The girl-on-girl thing is the first issue here. In the past several decades, lesbian sexuality has become a fetish for straight men, who have come to the conclusion that lesbian sexuality exists for their consumption. It's a huge problem for a lot of lesbians who would rather not be invited to perform every time they choose to hold hands with a partner in public. Yes, men are responsible for their own behavior. But Minaj choosing to grease herself up and rub her ass all over another woman for the benefit of a male audience does reinforce the notion that lesbian sexuality is all about men. It wasn't okay when Katy Perry did it in I Kissed a Girl, it isn't okay when Minaj does it.  
This video screams "I am my body; I am nothing but my body." It begs people to buy her records and watch her videos because of her body and not because she's an extremely talented musician, which she is. She's got a gorgeous body and she has the absolute right to show off just as much of it as she wants; but in this video, she is reducing herself to just a body and that's not feminism.

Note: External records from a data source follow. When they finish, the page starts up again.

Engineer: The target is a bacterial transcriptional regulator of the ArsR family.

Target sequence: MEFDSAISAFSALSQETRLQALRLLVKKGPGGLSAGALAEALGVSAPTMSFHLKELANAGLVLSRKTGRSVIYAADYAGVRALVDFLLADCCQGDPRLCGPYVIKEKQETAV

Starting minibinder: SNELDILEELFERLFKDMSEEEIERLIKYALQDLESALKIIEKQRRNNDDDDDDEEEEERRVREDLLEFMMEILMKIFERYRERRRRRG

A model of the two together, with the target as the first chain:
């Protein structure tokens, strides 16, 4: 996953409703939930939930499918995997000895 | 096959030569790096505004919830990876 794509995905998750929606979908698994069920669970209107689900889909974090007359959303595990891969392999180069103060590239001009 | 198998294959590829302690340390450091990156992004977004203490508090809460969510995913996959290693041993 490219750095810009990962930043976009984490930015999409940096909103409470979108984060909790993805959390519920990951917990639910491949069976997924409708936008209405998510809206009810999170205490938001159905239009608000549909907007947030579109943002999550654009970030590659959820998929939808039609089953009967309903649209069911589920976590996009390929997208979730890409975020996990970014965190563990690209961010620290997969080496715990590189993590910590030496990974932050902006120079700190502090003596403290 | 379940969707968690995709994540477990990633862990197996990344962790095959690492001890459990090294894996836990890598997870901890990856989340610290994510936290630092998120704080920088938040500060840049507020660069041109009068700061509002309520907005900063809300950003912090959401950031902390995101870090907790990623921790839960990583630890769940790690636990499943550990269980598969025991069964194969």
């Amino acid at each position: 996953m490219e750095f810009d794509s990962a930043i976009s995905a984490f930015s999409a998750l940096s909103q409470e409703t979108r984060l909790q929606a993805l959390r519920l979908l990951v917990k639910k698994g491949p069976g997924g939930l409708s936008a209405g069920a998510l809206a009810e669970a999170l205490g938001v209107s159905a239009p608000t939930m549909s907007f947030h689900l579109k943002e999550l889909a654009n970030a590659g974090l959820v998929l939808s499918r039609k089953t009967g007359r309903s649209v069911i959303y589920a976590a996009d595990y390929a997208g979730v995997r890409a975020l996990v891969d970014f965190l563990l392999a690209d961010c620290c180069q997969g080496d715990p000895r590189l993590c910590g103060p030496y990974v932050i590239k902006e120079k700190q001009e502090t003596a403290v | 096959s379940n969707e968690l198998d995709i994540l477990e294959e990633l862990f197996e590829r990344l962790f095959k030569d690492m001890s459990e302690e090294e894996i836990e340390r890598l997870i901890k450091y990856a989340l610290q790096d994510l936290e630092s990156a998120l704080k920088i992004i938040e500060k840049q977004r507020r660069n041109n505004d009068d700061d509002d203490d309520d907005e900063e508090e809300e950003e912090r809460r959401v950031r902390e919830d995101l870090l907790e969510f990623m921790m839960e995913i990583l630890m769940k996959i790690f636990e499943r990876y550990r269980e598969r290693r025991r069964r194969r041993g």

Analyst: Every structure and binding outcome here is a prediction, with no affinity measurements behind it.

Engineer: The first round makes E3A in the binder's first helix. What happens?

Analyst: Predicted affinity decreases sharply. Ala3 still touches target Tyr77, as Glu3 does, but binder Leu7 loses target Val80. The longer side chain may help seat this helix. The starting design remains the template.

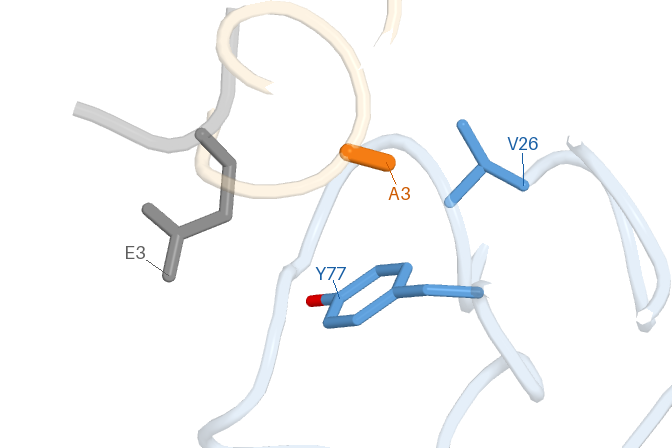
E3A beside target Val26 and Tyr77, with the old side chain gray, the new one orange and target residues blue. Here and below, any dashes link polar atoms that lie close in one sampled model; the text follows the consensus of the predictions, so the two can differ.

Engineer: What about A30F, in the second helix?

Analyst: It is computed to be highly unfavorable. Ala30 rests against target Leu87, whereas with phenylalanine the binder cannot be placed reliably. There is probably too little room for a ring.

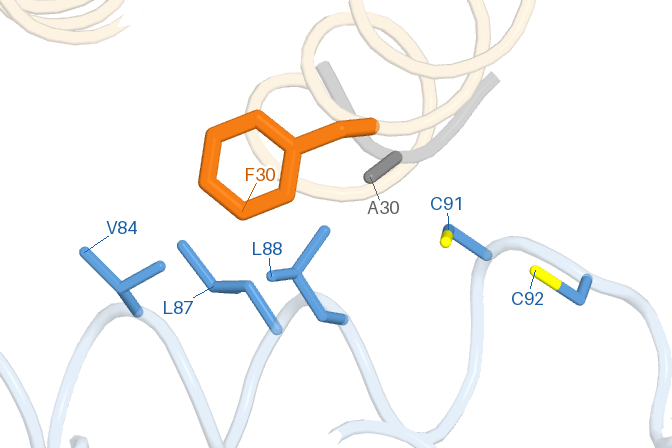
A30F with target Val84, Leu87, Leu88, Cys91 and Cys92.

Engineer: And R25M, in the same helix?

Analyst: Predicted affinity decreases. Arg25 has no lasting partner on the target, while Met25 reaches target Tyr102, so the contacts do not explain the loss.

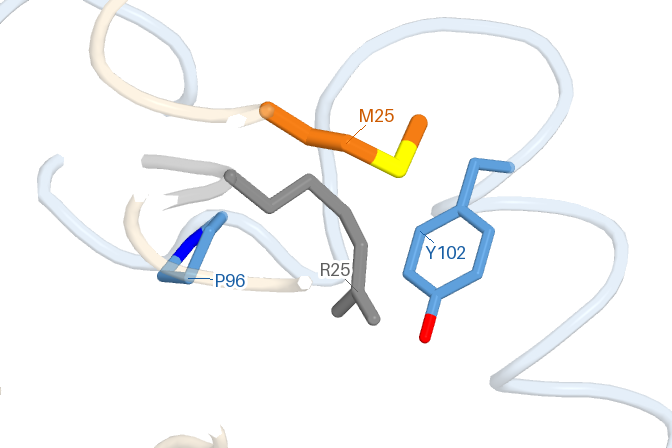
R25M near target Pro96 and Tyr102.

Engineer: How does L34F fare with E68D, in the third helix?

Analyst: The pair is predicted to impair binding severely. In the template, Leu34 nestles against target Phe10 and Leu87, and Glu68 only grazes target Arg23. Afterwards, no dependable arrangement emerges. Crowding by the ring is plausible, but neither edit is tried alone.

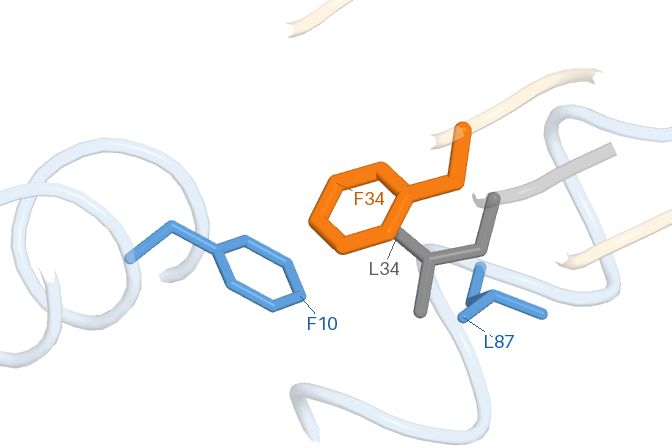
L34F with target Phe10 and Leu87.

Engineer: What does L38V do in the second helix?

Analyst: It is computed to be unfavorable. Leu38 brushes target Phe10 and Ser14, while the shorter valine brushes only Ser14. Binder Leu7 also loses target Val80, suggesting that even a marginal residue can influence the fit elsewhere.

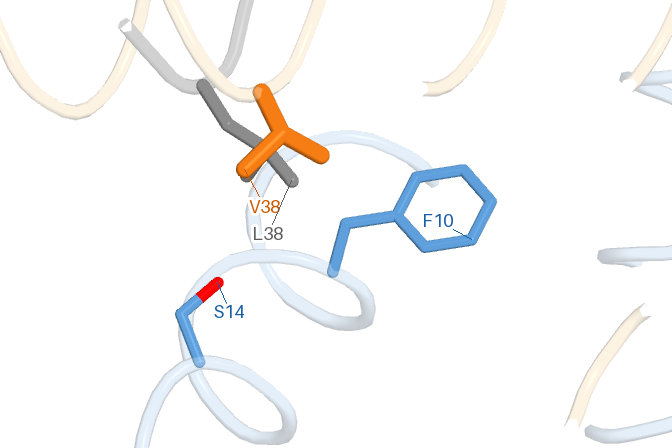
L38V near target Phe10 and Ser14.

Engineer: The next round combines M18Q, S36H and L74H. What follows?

And then there's Bitch Better Have My Money. In this video, Rihanna kidnaps a woman, beats her bloody, sexually tortures her - with rape very strongly implied - and then appears to murder her. Rebecca Carroll at The Guardian says "what really has white feminists upset is that in the video Rihanna, a black woman, puts her own needs before a white woman’s needs." Sorry lady, but a woman's need to not be raped pretty much always trumps another person's need to rape her regardless of the skin color in the equation. This isn't empowerment, it's a god damn snuff film. And looking past that, it portrays an apparently innocent woman being raped and tortured because her husband owes Rihanna's character; it reinforces that notion that women are responsible for men's behavior. This isn't the playful kink of her earlier S&M video; it's not even the compartmentalized fantasy of a porn flick. This video is nothing more or less than a glorification of rape culture and that is. not. feminism. It's decidedly the opposite. 


...damn, why does that song have to be so catchy?